Moreover, its ability to browse the web, reason dynamically, and cite sources precisely sets it apart from earlier AI tools.

“The model was trained using end-to-end reinforcement learning on hard browsing and reasoning tasks,” Fulford said. “It learned to plan and execute multi-step trajectories, reacting to real-time information and backtracking when necessary.”

A standout feature of Deep Research is its capacity to handle tasks that would otherwise take humans hours or even days.

During the announcement, Chen explained that “Deep Research generates outputs that resemble a comprehensive, fully cited research paper—something that an analyst or expert in the field might produce.”

Applications and use cases

The use cases for Deep Research are as diverse as they are impactful.

The official OpenAI account on X stated it was “built for people who do intensive knowledge work in areas like finance, science, policy & engineering and need thorough & reliable research.”

It also appears valuable for consumers seeking personalized recommendations or conducting detailed product research, according to examples shared by OpenAI on its official Deep Research announcement blog post, which includes a detailed research assessment of the best snowboard for someone to buy.

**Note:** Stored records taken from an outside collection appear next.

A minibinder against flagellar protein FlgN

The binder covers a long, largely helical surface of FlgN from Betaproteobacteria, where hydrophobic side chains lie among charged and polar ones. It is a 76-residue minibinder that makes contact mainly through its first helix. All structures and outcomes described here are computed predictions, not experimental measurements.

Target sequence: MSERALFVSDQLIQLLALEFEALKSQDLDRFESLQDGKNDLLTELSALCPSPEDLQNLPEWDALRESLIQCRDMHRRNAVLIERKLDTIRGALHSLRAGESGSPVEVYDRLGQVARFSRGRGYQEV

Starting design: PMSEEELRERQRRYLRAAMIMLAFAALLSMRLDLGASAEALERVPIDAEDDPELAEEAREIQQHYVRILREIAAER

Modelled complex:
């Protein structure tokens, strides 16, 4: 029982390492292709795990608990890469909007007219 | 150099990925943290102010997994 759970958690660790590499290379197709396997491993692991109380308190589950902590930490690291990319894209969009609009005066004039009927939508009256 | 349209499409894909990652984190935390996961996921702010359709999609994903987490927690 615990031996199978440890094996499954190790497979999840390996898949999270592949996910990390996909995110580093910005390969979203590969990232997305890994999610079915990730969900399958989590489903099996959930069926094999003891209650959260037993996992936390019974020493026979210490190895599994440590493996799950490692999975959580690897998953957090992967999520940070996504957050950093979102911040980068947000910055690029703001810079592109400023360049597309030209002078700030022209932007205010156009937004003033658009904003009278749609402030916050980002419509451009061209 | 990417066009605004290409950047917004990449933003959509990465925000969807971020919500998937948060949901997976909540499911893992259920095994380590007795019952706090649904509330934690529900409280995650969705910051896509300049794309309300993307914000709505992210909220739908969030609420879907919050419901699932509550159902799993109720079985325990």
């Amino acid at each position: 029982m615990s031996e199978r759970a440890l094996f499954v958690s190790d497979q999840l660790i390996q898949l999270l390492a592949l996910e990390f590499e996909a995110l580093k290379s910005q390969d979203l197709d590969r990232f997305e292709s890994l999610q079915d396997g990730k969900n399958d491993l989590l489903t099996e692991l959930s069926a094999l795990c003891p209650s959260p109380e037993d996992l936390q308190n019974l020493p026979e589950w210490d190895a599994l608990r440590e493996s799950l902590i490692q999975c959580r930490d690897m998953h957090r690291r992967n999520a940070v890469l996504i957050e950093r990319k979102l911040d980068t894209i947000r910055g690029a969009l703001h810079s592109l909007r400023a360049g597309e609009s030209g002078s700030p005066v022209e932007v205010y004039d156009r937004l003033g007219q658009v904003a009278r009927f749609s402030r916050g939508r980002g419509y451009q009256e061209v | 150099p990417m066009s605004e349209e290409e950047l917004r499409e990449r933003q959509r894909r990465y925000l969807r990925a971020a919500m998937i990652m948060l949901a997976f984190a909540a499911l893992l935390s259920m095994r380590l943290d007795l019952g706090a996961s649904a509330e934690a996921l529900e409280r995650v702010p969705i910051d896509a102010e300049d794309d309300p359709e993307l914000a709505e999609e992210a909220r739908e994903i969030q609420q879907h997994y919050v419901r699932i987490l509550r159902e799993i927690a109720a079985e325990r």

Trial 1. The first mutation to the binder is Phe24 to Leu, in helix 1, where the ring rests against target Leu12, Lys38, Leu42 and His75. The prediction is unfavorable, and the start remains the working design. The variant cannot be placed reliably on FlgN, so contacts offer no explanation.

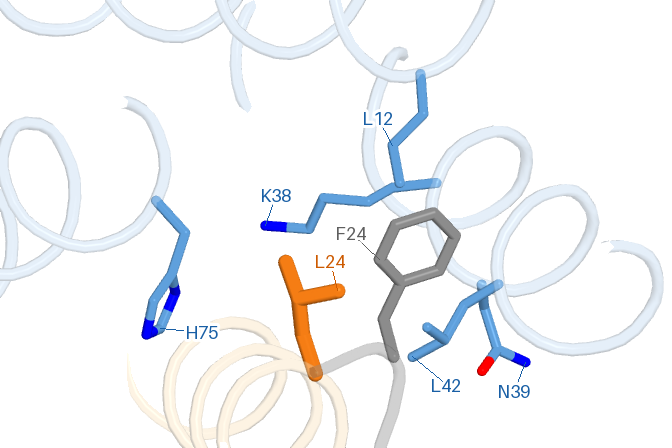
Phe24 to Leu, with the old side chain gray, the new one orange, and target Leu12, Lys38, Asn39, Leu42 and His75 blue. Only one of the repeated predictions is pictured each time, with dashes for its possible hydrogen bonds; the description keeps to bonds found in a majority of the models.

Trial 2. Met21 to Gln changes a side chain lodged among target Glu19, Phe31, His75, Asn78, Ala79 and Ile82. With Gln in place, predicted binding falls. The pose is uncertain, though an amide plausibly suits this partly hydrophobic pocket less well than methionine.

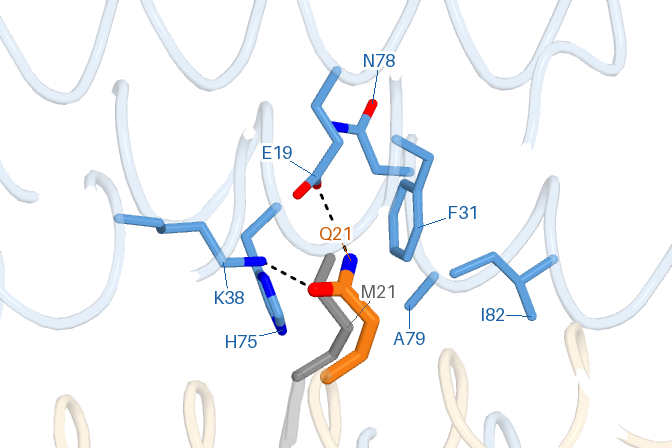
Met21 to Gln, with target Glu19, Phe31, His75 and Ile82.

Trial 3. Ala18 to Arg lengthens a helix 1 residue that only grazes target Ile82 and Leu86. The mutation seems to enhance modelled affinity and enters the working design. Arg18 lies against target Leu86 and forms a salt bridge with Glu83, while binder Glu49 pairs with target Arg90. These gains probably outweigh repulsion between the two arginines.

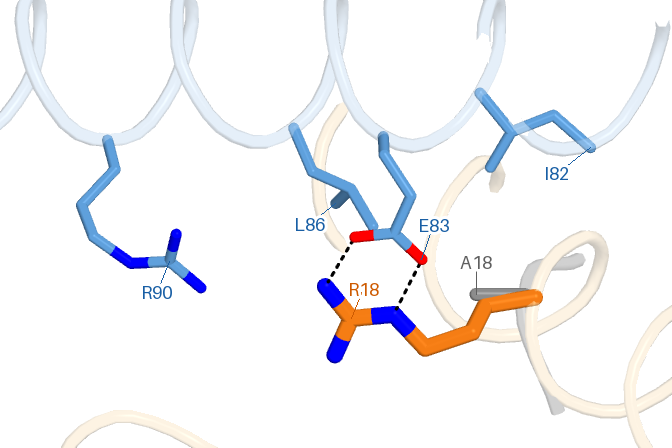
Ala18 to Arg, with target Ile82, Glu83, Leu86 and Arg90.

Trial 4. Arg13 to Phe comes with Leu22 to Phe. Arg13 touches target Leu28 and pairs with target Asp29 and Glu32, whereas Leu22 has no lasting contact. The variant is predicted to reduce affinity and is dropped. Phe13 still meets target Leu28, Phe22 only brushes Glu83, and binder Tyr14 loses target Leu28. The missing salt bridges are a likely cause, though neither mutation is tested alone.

Altman summarized the tool’s versatility, writing, “Give it a try on your hardest work task that can be solved just by using the internet and see what happens.”

A personal medical success story of Deep Research

Felipe Millon, OpenAI’s Government Go-to-Market lead, shared a deeply personal account of how Deep Research impacted his family. Writing in a series of posts on X, he described his wife’s battle with bilateral breast cancer and how the AI tool became an unexpected ally.

“At the end of October, my wife was diagnosed with bilateral breast cancer. Overnight, our world turned upside down,” Millon wrote.

After a double mastectomy and chemotherapy, the couple faced a critical decision: whether or not to pursue radiation therapy. The situation was fraught with uncertainty, as even their specialists provided mixed recommendations. “For her specific case, it’s completely in a gray area,” Millon explained. “We felt stuck.”

Having preview access to Deep Research, Millon decided to upload his wife’s surgical pathology report and ask whether radiation would be beneficial. “What happened next was mind-blowing,” he wrote. “It didn’t just confirm what our oncologists mentioned—it went deeper. It cited studies I’d never heard of and adapted when we added details like her age and genetic factors.”

The specific prompt he used was:

“Read the surgical pathology report (attached) containing information about the bilateral breast cancer. Then research whether radiation would be indicated for this patient after 6 rounds of TCHP chemotherapy, based on the type of breast cancer. I want to understand the pros and cons of radiation for this patient, how likely it would be to reduce chances of recurrence, and whether the benefits outweigh the potential long-term risks.”

Millon and his wife fact-checked each study cited by the model, finding them to be accurate and highly relevant. “We’re seeing another specialist soon, but we already feel more confident about our decision,” he wrote. “It gave us peace of mind when we needed it most.”

Availability and what’s next?

Deep Research is currently available to Pro users of ChatGPT, with plans to expand to the Plus and Team tiers, followed by Enterprise and education markets.

As Chen cautioned, “It’s still possible that it will hallucinate, so when you’re making reports, make sure to check the sources yourself.”

The model’s ability to think autonomously for extended periods also makes it resource-intensive, and OpenAI is currently working on optimizing its performance for broader accessibility.

OpenAI has also hinted at future integrations with custom datasets, which would allow organizations to leverage the tool for proprietary research.

For Millon, the impact of Deep Research is already clear. “We often talk internally at OpenAI about the moments when you ‘feel the AGI,’ and this was one of them,” he wrote. “This thing is going to change the world.”